En un reciente reporte sobre el censo de educación superior en Brasil, la evidencia muestra que seis de cada diez estudiantes que han culminado sus estudios superiores lo han hecho en programas de educación a distancia y, en su mayoría, en universidades privadas. Sí, como lo lee, en el Brasil del presidente Luiz Inácio ‘Lula’ da Silva. En la descripción demográfica de estos “nuevos estudiantes” de educación superior resalta el hecho de que la enorme mayoría son mayores, pobres y con retos académicos que necesitan ser atendidos. Creo que todos sabemos bien que el talento no elige dónde nacer y que, por el contrario, necesita ecosistemas que lo impulsen, que le ofrezcan las condiciones para que florezca y pueda generar bienestar, riqueza y desarrollo en la sociedad. Sobre todo, si consideramos que la diferencia significativa en la competencia entre países –y hay evidencia de investigación sobre ello– se da a nivel del talento formado y desarrollado de las personas.
A la luz de lo anterior, se hace imposible e improbable de comprender (o siquiera defender) la decisión de la Superintendencia Nacional de Educación Superior (Sunedu) de eliminar los programas de educación a distancia para adultos que trabajan. Esta decisión no cuenta con ningún sustento técnico, más allá de estar basada en una discutible y antojadiza interpretación por parte del Consejo Directivo del organismo sobre la normativa existente.
Pero lo que es más grave aún es la postura irracional de negarse a querer ver la realidad: que están amputando las vías que nos permiten asegurar los caminos habilitantes para generar oportunidades formales y licenciadas de formación y de desarrollo del talento educado y profesional.
Ninguna de las razones que han esgrimido son racionales, salvo que aceptemos la hipótesis de que el Consejo Directivo de la Sunedu está apostando su institucionalidad a la imposición de un criterio caprichoso, dependiente de intereses distintos a los del bien común y la salud del subsistema de educación superior universitario. Vale decir, además, que es absurdo pretender sostener legalmente una decisión que es, al mismo tiempo, discriminatoria y segregacionista; es decir, el mundo al revés. Esto, porque tenemos una entidad del sector educativo que promueve la desigualdad al emitir una norma de un órgano del Ejecutivo que contradice radicalmente los principios ordenadores de la Ley General de Educación, que dispone que todo el sistema educativo es equitativo (inciso b, artículo 8), y que define que el servicio educativo debe contribuir a igualar las oportunidades de desarrollo integral (artículo 10). Al margen del evidente desacato realizado a través de sus redes sociales en contra de la decisión de la Secretaría Técnica de Gestión Pública de la Presidencia del Consejo de Ministros (PCM), debemos preguntarle a la Sunedu si es que va a sostener enfebrecidamente su interpretación de autonomía que, más bien, lo deja afuera del sistema educativo peruano y de los principios que lo rigen.
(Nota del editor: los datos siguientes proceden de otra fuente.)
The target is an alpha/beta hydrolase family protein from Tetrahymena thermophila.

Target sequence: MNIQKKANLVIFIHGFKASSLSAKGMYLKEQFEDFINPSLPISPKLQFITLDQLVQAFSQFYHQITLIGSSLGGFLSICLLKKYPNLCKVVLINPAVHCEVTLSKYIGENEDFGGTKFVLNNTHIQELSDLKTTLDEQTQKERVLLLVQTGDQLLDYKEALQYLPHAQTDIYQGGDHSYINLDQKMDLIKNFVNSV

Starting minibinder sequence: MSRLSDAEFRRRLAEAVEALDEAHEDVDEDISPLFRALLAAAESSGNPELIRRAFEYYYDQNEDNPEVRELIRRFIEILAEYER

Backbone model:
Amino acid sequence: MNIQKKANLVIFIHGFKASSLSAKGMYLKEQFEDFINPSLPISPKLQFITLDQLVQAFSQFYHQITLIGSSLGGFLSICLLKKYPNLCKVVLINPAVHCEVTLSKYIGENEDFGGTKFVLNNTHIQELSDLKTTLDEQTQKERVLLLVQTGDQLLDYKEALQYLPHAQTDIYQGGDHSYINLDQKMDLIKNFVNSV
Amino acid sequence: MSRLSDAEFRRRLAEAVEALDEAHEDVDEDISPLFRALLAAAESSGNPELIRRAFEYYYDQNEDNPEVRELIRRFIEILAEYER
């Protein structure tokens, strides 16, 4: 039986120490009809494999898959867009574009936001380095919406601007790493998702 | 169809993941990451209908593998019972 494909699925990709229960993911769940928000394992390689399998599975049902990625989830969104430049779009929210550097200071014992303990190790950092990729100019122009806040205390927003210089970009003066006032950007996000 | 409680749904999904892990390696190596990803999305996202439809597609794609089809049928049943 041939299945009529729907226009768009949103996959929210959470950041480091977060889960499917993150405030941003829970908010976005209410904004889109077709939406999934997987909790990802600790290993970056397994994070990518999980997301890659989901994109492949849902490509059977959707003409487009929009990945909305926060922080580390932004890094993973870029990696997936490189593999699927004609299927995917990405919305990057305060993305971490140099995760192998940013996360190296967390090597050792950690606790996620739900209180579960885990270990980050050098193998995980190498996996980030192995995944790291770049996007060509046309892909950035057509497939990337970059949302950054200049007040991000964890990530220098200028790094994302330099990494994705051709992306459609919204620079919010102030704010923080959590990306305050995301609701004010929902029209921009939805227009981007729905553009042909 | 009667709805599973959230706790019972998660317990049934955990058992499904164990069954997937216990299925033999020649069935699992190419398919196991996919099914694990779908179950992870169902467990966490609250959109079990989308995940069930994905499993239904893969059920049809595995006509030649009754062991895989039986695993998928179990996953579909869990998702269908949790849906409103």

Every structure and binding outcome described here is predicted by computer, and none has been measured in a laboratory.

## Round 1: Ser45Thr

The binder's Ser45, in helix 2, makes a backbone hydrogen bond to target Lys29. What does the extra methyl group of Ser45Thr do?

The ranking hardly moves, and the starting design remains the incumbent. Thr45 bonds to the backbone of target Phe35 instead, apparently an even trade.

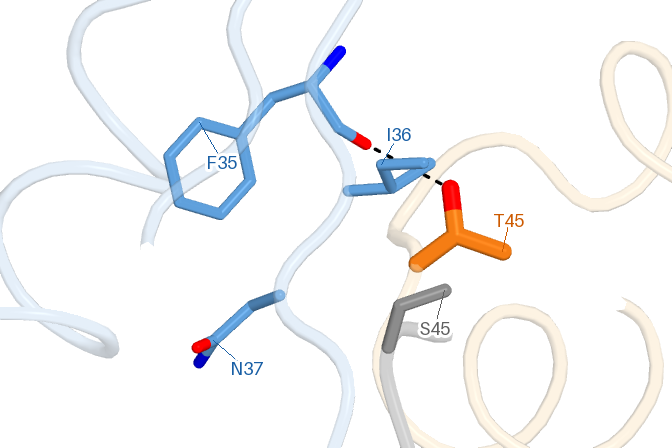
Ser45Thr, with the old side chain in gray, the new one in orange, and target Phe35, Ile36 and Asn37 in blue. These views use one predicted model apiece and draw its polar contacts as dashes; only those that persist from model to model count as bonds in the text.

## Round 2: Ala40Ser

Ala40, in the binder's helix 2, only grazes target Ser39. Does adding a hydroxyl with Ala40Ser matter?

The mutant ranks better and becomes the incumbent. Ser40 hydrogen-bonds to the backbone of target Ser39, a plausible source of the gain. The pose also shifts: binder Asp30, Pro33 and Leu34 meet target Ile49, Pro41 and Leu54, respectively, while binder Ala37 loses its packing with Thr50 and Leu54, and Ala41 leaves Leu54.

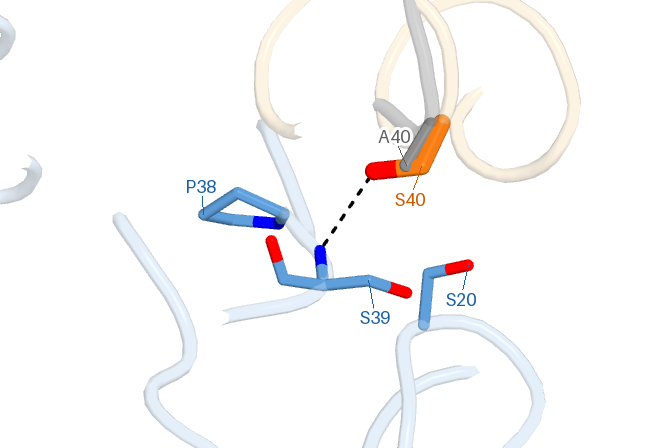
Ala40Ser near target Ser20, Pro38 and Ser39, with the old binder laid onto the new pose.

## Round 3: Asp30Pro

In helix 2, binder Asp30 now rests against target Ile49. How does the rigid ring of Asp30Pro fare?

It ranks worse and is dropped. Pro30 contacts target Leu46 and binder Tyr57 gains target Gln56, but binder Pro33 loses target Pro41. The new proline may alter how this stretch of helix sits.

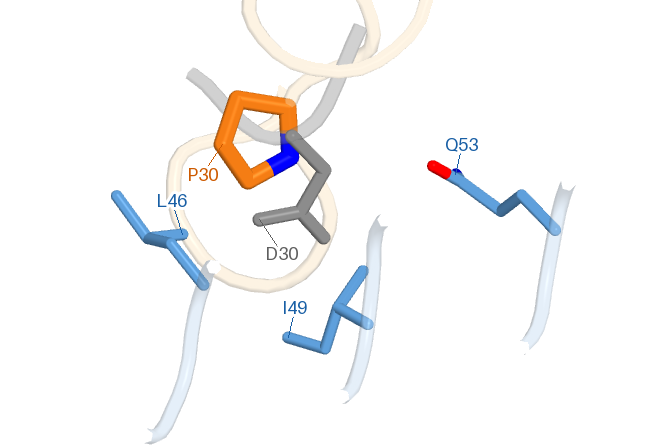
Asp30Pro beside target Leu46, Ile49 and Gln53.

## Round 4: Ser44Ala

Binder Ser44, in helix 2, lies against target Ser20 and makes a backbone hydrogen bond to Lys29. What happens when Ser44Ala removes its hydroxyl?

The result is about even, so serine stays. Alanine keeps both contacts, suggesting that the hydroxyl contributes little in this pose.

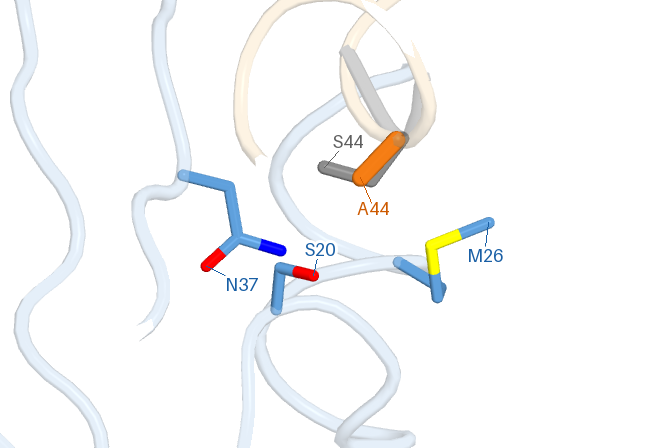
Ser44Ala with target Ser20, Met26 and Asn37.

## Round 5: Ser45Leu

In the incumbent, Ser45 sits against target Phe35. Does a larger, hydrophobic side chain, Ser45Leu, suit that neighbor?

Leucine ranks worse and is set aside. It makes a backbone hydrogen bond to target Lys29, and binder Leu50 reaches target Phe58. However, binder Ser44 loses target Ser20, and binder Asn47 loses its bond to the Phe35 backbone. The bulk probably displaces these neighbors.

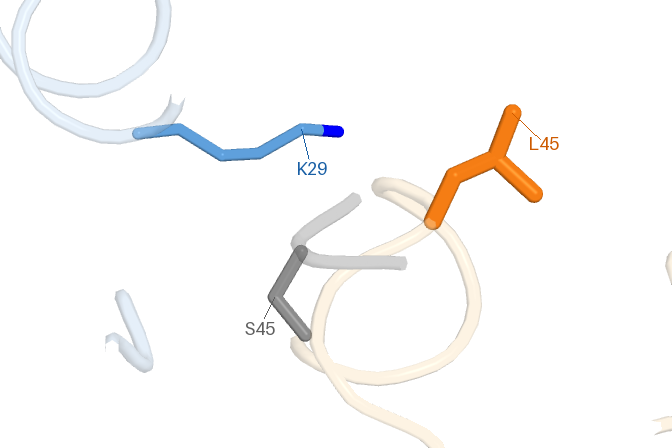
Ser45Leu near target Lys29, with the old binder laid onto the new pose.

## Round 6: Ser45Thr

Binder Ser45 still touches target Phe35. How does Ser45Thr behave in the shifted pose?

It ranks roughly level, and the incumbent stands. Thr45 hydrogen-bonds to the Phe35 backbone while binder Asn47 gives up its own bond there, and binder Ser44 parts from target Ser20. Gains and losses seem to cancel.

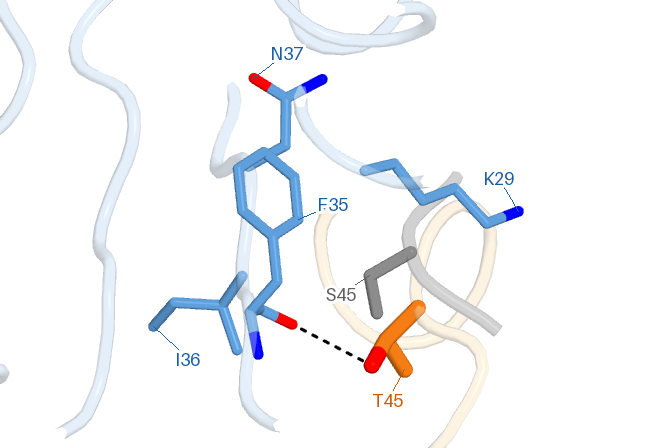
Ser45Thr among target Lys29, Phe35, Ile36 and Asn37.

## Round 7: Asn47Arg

Siendo legalmente la llamada a licenciar, supervisar la calidad de la educación superior y fiscalizar a las universidades, la Sunedu –en un acto de prestidigitación– ha pasado ahora a representar los intereses corporativos de la autonomía universitaria y, aparentemente, de los colegios profesionales también. Frente a estas circunstancias, solo nos queda afirmar que estamos ante una institución con una profunda y preocupante crisis de identidad.
Ni las universidades, ni los estudiantes, ni los docentes, ni ningún miembro de la comunidad educativa o de la sociedad peruana debemos aceptar este escandaloso retroceso en la –ya de por sí complicada– tarea de conformar un sistema educativo universitario moderno e innovador, pero, sobre todo, orientado al aprendizaje de sus ciudadanos.